Нам ничего не оставалось, кроме как покинуть медпункт. На улице небо окончательно затянуло белой дымкой, на землю падали крупные хлопья снега и казалось, на окружающий пейзаж внезапно вылили молоко — дорога, крыши домов, даже курящийся дымок из труб, все было белым.
— И чего теперь? — мы остановились у развилки. Гришка собирался навестить отца, мы с Никой направлялись домой.
— Надо подумать, — сестрица притоптывала ногами, явно замерзая, хотя на улице было тепло — градусов десять холода, да и ветра нет — сухие листья на деревьях замерли, неподвижные.

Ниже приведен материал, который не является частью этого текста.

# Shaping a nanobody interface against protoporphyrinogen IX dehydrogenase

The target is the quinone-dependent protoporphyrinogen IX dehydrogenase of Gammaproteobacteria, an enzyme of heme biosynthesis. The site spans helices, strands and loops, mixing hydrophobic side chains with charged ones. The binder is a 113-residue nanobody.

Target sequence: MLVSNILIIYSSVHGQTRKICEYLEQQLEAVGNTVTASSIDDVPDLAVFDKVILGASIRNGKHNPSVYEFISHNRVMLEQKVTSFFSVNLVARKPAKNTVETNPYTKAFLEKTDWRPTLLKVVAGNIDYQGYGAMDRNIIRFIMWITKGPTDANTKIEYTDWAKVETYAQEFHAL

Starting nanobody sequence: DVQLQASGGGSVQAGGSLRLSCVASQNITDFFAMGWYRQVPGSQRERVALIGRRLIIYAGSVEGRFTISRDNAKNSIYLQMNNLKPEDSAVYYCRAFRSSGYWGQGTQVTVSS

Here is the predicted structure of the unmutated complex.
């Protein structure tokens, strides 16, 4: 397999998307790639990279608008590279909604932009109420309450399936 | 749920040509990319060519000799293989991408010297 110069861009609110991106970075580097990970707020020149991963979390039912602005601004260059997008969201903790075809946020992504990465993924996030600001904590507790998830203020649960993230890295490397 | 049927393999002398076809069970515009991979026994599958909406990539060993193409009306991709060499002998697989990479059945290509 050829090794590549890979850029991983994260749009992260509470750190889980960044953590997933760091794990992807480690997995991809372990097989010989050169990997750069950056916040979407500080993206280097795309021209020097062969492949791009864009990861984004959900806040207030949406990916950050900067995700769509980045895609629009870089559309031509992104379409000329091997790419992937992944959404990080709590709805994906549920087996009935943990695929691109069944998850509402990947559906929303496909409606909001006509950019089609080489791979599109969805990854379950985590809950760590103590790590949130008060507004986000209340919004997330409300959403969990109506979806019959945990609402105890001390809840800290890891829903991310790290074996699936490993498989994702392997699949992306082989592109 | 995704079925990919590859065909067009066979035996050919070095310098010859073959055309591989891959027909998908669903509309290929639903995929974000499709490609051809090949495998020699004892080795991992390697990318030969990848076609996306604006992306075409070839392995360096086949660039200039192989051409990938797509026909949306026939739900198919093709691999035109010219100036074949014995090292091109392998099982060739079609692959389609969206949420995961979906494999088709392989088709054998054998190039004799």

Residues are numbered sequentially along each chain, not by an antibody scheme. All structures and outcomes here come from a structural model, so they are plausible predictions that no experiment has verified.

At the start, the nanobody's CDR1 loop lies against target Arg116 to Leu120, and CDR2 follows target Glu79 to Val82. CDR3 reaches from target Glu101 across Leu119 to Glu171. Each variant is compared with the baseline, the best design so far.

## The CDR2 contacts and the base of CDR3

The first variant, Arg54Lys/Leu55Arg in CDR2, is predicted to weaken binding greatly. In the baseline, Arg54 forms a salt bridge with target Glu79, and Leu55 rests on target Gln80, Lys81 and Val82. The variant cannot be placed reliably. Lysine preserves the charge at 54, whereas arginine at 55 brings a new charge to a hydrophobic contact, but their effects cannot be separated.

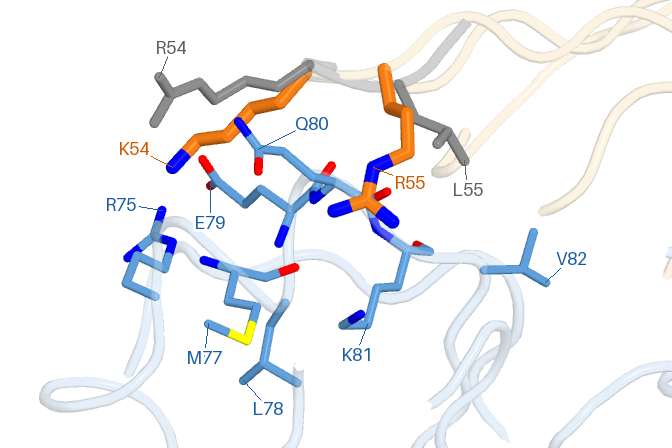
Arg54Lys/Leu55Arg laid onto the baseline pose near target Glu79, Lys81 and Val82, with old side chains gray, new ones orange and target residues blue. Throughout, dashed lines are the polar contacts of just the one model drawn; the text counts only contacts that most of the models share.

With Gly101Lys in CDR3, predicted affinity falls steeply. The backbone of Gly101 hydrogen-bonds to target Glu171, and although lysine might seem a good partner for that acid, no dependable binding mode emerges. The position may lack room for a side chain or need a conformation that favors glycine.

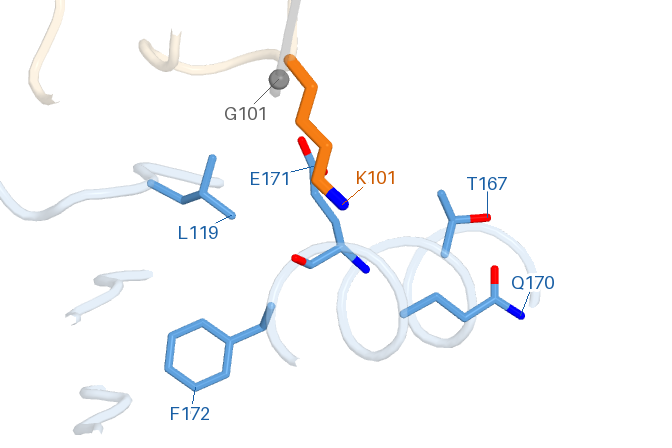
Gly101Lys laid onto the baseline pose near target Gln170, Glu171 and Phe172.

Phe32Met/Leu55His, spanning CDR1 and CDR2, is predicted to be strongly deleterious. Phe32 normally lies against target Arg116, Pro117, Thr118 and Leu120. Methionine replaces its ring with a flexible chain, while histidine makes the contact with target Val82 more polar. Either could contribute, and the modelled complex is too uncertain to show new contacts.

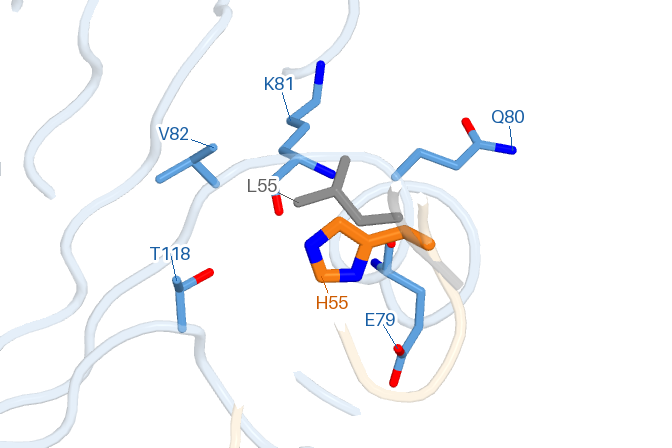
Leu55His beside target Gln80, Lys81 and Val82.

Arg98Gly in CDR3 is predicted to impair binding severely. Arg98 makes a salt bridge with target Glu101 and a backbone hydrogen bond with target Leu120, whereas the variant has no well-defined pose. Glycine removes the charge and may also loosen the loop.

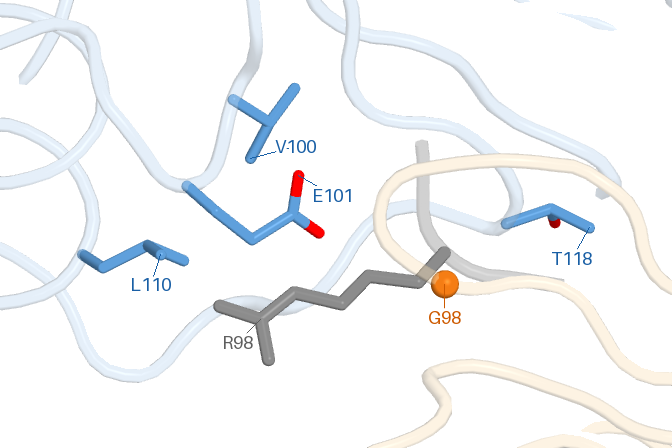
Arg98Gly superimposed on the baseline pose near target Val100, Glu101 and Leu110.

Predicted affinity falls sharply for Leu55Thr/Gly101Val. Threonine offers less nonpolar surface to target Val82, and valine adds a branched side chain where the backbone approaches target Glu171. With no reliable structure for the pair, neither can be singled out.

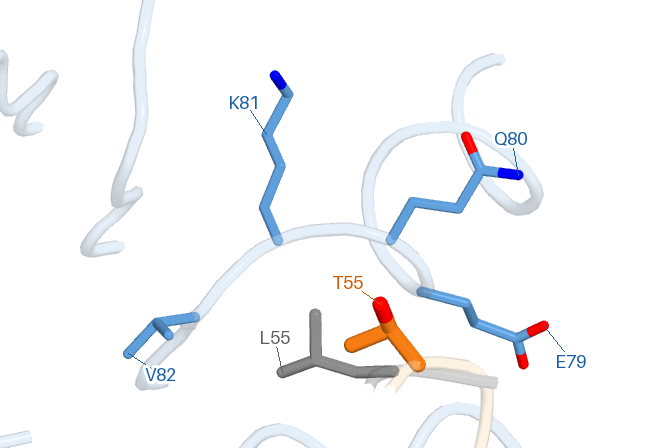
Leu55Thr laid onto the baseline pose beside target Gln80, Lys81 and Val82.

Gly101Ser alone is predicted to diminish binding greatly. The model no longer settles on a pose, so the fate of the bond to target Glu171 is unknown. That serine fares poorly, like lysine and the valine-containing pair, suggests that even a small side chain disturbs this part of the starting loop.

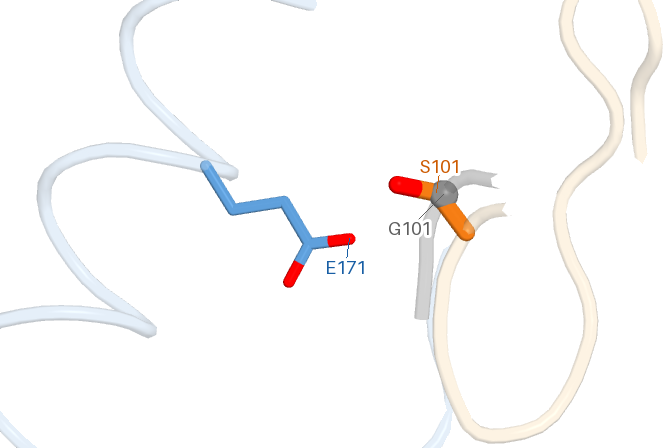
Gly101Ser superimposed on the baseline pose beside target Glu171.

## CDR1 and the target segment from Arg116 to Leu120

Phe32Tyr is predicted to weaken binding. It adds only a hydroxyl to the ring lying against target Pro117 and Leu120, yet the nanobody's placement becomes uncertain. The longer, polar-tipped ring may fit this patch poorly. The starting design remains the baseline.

— Я сегодня баню топлю, — уже заворачивая по тропинке к дому, бросил парень. — Приходите.
— Баня это хорошо, — простучала зубами Ника. Сунув руки в карманы, мы снова пересекли мост и быстро двинулись в сторону моего дома. В полнейшей тишине было слышно, как распелись птицы в недалеком лесу. — Ты не боишься?
— Чего? — впустив ее в дом, я подбросила поленьев в печь, хотя, как по мне, так температура в доме была нормальной. Но сестрица все равно тут же забралась на теплую печь.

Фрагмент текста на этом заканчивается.